梅宏:试论《环境保护法》的修改方向

梅宏

    【摘要】按照“综合性环境基本法”的定位,对《环境保护法》加以全面修改,使之成为我国实现社会、经济和环境全面协调发展的依据,以及各单项环境与资源保护立法的直接依据,是我国修改《环境保护法》的大方向。本文从立法宗旨、立法目的、环境法律制度运行机制的设计等六个方面指出《环境保护法》的修改方向。
    【关键词】《环境保护法》;综合性环境基本法
    当前,学界对《环境保护法》何去何从,存在激烈争论。特别是,在《环境保护法》修改问题上的探讨还不成熟,尚未形成一个有说服力的方案。综观近年来学界对《环境保护法》废留变迁的讨论与研究,本文对《环境保护法》的发展走向做出自己的分析、判断。
    一、《环境保护法》的修改意见
    我国立法机构和参与立法的官员、学者、专业工作者对《环境保护法》存在诸多局限与不足,并无争议,但对该法的废与留却有不同意见。

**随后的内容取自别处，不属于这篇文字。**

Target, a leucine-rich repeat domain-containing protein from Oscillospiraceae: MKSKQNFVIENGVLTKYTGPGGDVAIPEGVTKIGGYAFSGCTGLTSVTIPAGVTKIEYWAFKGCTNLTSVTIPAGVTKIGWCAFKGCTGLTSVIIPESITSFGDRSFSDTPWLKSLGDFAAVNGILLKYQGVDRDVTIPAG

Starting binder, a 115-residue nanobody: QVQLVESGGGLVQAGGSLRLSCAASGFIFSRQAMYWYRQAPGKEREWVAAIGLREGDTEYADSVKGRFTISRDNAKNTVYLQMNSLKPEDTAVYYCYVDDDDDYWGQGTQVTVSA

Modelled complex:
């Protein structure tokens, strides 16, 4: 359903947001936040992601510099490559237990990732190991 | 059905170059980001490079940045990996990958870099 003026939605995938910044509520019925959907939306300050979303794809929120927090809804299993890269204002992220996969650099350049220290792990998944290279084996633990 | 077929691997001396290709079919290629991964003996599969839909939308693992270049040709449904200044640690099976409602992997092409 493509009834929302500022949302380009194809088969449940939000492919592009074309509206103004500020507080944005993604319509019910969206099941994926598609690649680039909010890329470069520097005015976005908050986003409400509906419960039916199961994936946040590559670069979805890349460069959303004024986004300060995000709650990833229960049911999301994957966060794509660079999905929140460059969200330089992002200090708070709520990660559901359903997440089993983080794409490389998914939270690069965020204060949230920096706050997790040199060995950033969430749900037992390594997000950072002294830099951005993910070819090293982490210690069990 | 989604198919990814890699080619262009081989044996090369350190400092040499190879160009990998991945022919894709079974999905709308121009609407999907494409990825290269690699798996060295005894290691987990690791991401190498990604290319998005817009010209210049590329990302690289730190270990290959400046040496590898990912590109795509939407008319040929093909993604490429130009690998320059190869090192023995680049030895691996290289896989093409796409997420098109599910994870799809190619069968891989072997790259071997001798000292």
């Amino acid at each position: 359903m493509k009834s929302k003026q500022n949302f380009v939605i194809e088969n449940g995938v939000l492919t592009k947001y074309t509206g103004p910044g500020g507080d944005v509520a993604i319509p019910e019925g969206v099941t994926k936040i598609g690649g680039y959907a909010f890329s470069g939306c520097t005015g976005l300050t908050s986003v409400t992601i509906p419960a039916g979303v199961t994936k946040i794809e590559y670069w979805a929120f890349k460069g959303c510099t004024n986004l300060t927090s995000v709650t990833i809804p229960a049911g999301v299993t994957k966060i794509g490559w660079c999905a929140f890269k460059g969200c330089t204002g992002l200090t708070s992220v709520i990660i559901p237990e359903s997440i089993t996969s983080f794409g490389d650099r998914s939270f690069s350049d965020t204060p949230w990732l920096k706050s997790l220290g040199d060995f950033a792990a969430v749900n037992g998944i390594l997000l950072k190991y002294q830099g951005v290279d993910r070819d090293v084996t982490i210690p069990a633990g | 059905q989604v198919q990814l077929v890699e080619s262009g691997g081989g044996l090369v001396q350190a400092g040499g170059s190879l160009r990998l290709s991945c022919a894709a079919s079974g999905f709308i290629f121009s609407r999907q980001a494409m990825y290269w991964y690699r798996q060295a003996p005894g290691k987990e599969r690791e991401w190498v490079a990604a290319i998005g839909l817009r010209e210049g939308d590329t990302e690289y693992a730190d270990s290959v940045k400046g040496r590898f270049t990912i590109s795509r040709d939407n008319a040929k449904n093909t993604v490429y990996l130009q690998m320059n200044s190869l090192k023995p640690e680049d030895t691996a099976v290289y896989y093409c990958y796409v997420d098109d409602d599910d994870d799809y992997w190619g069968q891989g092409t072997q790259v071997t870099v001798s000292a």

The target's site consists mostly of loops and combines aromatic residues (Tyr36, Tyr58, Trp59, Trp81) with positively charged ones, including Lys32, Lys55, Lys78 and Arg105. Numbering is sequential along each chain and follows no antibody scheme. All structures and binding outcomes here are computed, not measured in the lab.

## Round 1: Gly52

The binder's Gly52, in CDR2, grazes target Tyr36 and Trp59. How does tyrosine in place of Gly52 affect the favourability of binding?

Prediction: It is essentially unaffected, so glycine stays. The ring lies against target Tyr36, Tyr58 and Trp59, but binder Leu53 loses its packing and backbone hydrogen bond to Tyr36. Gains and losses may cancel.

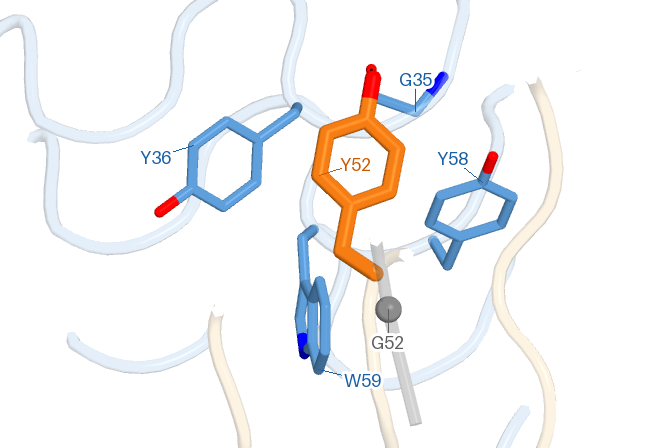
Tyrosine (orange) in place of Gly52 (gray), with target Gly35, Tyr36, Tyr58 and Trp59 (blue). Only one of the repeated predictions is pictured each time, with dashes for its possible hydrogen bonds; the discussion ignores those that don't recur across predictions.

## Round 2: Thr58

    主张废止现行《环境保护法》的理由是,时至今日,我国已经对环境保护的单行法进行了大规模的修订,有的单行法甚至已经多次修订,[1] 在单行法修订过程中,不仅及时总结了我国成熟的环境保护经验,而且吸收了一些国外的先进制度;同时,现行立法计划中也有更多的环境保护单行法被列入,在单行法的立、改、废完成以后,各项制度都将更加成熟,《环境保护法》将失去存在的理由。另外,该法是我国环境法制建设“过渡时期”的产物,现已完成使命,故应“引退”。因此,现行的《环境保护法》不仅不应修订,而且应在不久的将来被废止。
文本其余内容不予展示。